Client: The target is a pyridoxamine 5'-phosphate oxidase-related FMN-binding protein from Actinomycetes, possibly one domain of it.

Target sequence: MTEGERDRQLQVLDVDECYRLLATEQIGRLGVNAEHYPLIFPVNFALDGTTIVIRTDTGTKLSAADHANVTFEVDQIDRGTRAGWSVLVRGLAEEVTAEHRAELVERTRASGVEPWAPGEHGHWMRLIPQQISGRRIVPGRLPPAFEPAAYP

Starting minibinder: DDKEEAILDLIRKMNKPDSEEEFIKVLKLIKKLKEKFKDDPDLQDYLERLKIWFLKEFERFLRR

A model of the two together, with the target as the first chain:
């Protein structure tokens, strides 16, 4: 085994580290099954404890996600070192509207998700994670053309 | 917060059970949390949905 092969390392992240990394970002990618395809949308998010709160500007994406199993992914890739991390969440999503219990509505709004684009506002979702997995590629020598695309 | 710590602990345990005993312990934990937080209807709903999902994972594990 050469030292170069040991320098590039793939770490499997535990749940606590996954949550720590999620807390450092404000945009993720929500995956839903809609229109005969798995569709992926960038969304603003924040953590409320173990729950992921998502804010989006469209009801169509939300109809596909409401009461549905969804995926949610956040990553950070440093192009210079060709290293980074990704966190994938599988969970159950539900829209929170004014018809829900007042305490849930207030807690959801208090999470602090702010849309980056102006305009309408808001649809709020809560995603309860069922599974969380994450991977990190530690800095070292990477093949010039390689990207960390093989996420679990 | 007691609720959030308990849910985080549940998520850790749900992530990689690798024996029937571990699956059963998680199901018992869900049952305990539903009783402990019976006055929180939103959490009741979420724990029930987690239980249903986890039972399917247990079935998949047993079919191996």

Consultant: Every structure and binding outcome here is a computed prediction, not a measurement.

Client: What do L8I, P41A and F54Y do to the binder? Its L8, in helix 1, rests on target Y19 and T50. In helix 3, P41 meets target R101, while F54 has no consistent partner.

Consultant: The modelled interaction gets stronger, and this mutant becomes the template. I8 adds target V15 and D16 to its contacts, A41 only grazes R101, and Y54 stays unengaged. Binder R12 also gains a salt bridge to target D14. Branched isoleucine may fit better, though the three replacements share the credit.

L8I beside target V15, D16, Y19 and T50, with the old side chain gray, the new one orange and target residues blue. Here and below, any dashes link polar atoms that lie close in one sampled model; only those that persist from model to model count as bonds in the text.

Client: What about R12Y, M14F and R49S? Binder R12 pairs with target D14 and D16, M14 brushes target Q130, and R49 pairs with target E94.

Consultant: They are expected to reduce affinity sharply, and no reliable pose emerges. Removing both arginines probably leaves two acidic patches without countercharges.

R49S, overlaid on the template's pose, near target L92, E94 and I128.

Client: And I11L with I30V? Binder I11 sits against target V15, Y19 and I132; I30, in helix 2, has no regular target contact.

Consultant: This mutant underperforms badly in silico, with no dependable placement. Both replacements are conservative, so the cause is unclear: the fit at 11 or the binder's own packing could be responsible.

TASK GOAL
Give the number of lines that contain "replacements" in the material above, with no other text.

THE ANSWER
2